Let us not forget, the Federal Reserve will have it's hands tied by our heavy government debt burden. If they increase rates, they will also increase the government's cost of financing our debt, thereby digging our debt hole deeper. If they don't increase rates, inflation will soar.

Technically speaking, the U.S. will be in the middle of a perfect economic storm: heavy government debt with reduced tax revenue, soaring inflation, and weakened domestic businesses leaving unemployment high (and possibly growing). If the Democrats manage to pass universal health care, they will be forced into heavy rationing of it long before they had hoped. With Social Security and Medicare debts coming due as more Baby Boomers retire (or are forced into retirement by unemployment), our government debt burden will increase even more.

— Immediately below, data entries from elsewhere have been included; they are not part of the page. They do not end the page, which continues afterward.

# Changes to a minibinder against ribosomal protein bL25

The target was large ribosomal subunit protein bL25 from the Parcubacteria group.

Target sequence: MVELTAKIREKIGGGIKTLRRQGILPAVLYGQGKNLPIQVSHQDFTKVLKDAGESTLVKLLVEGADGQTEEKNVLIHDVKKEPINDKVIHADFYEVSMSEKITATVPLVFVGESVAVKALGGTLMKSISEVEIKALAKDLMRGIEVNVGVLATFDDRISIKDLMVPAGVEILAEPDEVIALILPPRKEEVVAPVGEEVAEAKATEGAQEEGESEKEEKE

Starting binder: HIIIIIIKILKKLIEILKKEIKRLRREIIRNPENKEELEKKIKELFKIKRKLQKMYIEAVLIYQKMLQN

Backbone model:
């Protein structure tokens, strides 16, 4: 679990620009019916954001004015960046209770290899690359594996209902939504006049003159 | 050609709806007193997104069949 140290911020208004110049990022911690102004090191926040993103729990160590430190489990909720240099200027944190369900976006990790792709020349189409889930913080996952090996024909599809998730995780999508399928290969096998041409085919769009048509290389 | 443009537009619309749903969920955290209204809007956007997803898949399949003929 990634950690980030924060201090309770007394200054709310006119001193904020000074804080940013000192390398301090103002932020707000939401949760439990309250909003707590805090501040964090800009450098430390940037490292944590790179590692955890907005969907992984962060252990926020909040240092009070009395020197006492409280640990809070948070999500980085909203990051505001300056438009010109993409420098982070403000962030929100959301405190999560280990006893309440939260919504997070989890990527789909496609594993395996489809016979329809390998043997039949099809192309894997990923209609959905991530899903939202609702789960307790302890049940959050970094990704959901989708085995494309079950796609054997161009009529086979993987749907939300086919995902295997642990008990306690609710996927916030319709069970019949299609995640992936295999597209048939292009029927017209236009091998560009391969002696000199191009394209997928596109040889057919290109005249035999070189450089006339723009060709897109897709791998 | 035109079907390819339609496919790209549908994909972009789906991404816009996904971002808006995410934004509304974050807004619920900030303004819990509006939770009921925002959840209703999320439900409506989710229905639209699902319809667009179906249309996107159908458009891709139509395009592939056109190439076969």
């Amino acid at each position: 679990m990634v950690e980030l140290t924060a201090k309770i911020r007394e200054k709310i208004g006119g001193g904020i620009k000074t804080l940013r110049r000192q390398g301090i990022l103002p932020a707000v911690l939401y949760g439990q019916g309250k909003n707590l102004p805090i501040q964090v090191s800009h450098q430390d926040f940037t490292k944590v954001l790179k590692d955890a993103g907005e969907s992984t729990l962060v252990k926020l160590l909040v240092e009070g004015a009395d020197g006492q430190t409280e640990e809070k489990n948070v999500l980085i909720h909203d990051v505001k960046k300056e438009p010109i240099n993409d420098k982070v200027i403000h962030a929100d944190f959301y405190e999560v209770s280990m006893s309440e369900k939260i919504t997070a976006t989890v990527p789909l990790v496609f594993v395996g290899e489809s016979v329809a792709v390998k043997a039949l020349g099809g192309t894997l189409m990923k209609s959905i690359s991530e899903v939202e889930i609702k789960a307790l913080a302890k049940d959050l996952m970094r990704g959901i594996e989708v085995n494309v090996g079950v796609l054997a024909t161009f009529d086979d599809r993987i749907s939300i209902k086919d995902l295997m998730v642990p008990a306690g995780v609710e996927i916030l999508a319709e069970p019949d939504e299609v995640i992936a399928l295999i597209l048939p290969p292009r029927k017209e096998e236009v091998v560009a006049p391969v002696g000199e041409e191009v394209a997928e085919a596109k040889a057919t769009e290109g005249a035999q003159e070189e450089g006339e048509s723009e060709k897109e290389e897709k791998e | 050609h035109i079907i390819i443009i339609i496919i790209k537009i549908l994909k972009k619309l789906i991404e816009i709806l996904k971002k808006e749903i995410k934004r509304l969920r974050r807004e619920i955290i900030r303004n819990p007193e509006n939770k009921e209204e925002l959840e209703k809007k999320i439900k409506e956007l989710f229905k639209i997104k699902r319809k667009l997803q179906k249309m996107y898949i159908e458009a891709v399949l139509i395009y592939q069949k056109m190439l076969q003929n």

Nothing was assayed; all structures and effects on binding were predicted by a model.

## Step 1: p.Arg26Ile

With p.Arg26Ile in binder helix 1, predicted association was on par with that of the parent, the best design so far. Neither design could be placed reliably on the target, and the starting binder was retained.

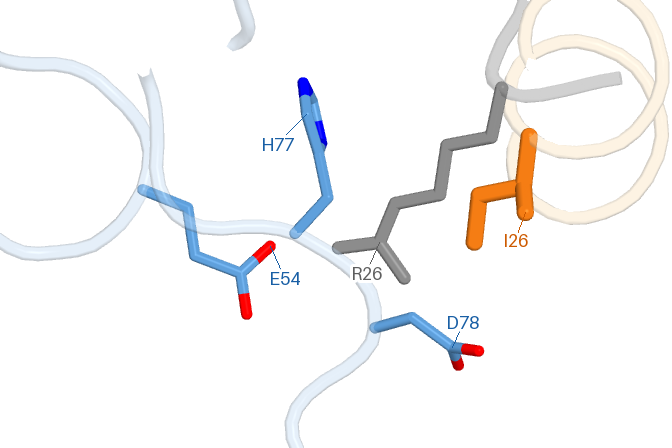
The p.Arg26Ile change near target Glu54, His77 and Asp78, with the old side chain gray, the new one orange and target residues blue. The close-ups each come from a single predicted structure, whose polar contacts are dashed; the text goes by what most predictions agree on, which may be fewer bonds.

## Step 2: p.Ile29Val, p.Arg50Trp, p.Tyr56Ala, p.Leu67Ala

In summary, we are screwed if the dollar is removed as the world's trade currency.

2 comments:

Justine Valinotti said...

One thing my life has taught me is that one doesn't realize that one has privilege until one loses it. And that is exactly what will happen to this country when the dollar loses its hegemony over the world's economy.

Most Americans don't realize that, even in tough times like these, most things, from gasoline to groceries, are cheaper here than they are in most places in the world. Much of that has to do with the dollar's dominion, which, to a very large degree, was a consequence of the US being one of the chief de facto empire of the 20th Century.

EdMcGon said...

Good point Justine. We are like a championship sports team, which keeps playing like everyone should lose to us, completely forgetting what brought us our championship in the first place.